StudySmarter Expert Advice🤫
We think this is how you could land NLP / LLM Scientist - Applied AI ML Lead - Machine Learning Centre of Excellence in London
✨Tip Number 1
Network like a pro! Reach out to folks in the industry, attend meetups or conferences, and connect with potential colleagues on LinkedIn. The more people you know, the better your chances of landing that dream job.
✨Tip Number 2
Show off your skills! Create a portfolio showcasing your projects, especially those related to NLP and LLMs. This will give you an edge and demonstrate your hands-on experience to potential employers.
✨Tip Number 3
Prepare for interviews by brushing up on your technical knowledge and soft skills. Practice explaining complex concepts in simple terms, as you'll need to communicate effectively with both techies and non-techies.
✨Tip Number 4
Don't forget to apply through our website! We love seeing passionate candidates who are eager to join our Machine Learning Centre of Excellence. Your next big opportunity could be just a click away!
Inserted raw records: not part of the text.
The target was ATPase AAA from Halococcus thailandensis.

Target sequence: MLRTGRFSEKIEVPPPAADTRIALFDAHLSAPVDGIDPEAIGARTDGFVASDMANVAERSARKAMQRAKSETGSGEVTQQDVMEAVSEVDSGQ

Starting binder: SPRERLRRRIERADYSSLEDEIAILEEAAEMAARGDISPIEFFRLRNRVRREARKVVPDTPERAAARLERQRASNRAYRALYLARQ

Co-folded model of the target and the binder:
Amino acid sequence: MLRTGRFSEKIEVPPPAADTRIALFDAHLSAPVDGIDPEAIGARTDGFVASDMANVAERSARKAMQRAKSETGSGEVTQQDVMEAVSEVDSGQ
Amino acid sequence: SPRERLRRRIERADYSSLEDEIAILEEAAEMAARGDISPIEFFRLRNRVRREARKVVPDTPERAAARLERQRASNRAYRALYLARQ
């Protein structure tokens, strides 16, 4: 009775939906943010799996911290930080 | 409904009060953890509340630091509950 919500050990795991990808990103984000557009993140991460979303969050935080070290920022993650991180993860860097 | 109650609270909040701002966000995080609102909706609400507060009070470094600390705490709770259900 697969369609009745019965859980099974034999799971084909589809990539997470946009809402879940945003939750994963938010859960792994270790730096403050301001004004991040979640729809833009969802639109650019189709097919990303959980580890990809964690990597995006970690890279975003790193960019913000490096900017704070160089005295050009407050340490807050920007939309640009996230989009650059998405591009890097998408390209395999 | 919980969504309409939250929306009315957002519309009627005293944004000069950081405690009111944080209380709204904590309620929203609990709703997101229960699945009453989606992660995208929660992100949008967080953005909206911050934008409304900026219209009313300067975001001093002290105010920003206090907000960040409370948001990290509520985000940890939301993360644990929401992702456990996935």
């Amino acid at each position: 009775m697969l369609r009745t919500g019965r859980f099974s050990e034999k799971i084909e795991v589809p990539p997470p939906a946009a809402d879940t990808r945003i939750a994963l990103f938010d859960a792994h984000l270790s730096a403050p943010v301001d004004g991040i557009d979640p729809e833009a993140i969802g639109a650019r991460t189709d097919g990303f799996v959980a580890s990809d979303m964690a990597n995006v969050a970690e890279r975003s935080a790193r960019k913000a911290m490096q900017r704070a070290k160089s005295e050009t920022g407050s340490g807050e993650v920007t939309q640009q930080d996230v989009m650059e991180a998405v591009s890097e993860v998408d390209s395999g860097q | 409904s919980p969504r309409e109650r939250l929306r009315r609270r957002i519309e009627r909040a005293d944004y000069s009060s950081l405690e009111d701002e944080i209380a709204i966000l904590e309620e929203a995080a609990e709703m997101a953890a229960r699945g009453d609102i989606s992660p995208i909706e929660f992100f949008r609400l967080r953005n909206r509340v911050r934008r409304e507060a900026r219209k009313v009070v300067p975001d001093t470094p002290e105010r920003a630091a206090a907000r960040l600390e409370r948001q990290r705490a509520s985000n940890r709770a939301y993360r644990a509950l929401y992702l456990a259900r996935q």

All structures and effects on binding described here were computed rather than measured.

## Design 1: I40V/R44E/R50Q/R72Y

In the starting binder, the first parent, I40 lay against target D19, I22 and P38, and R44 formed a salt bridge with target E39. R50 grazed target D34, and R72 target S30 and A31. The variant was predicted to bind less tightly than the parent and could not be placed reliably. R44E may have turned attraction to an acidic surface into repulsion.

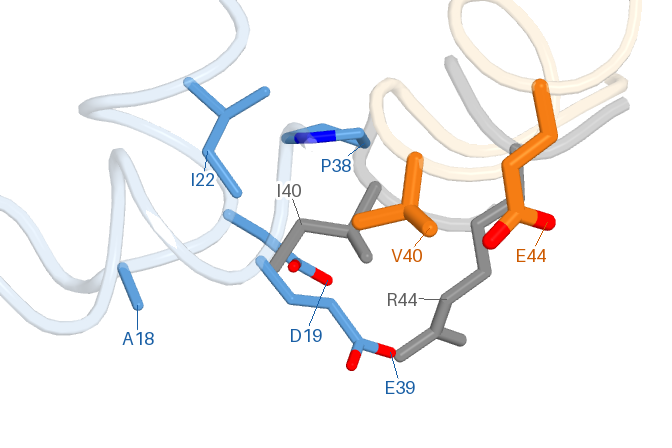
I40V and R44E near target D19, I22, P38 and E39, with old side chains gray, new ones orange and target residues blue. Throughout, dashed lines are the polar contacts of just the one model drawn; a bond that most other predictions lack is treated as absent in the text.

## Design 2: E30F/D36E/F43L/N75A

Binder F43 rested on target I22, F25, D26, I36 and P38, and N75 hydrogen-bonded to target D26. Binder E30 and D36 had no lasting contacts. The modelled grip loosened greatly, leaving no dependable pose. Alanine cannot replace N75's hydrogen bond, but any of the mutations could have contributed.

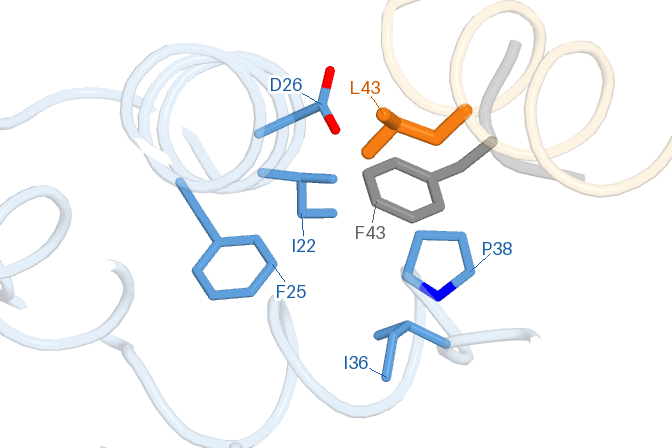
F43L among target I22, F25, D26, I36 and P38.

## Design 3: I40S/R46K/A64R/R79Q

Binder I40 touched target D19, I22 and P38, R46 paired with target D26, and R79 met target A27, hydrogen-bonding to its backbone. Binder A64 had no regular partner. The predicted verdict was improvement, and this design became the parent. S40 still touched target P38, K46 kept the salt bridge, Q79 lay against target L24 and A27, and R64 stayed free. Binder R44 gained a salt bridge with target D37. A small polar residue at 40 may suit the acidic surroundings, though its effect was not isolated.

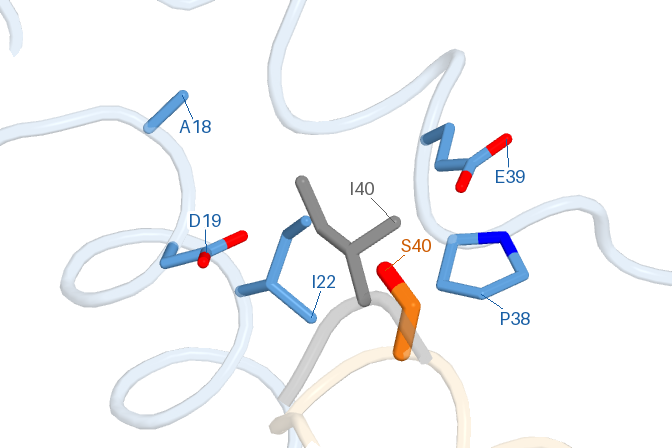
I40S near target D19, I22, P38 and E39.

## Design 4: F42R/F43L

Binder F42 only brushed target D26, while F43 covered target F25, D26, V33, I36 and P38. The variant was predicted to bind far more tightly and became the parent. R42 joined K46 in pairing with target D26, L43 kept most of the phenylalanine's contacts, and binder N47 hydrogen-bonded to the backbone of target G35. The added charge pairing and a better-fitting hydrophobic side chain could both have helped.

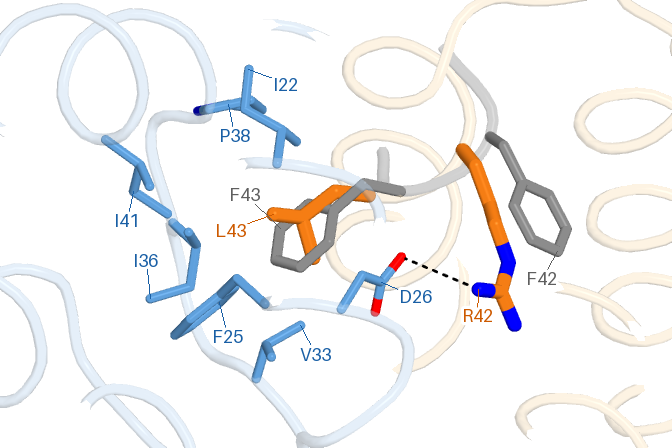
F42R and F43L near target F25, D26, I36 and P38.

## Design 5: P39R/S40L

We think you need these skills to ace NLP / LLM Scientist - Applied AI ML Lead - Machine Learning Centre of Excellence in London
Some tips for your application 🫡
Show Your Passion:Let us see your enthusiasm for machine learning! In your application, share any personal projects or research you've done in NLP or LLMs. This will help us understand your dedication and curiosity in the field.
Tailor Your CV:Make sure your CV highlights relevant experience and skills that match the job description. We want to see your hands-on implementation experience with deep learning toolkits like TensorFlow or PyTorch, so don’t hold back!
Craft a Compelling Cover Letter:Your cover letter is your chance to tell us why you’re the perfect fit for this role. Be sure to mention specific projects or achievements that demonstrate your ability to collaborate and innovate in a team environment.
Apply Through Our Website:We encourage you to apply directly through our website. It’s the best way for us to receive your application and ensures you’re considered for the role. Plus, it’s super easy to do!
How to prepare for a job interview at Aumni
✨Know Your Stuff
Make sure you brush up on your knowledge of NLP and LLMs. Be ready to discuss specific projects you've worked on, the tools you've used like TensorFlow or PyTorch, and how you've applied machine learning methods to solve real-world problems.
✨Show Your Passion
Demonstrate your enthusiasm for machine learning by sharing your independent research or any innovative projects you've undertaken. Talk about conferences you've attended or papers you've read that inspired you, showing that you're committed to continuous learning.
✨Collaboration is Key
Since this role involves working with various teams, be prepared to discuss your experience in collaborative environments. Share examples of how you've successfully partnered with business and technical teams to deploy solutions, highlighting your communication skills.
✨Think Like a Scientist
Be ready to talk about your approach to designing experiments and evaluating model performance. Discuss how you align your work with business goals and share any experiences with A/B testing or data-driven product development to showcase your analytical thinking.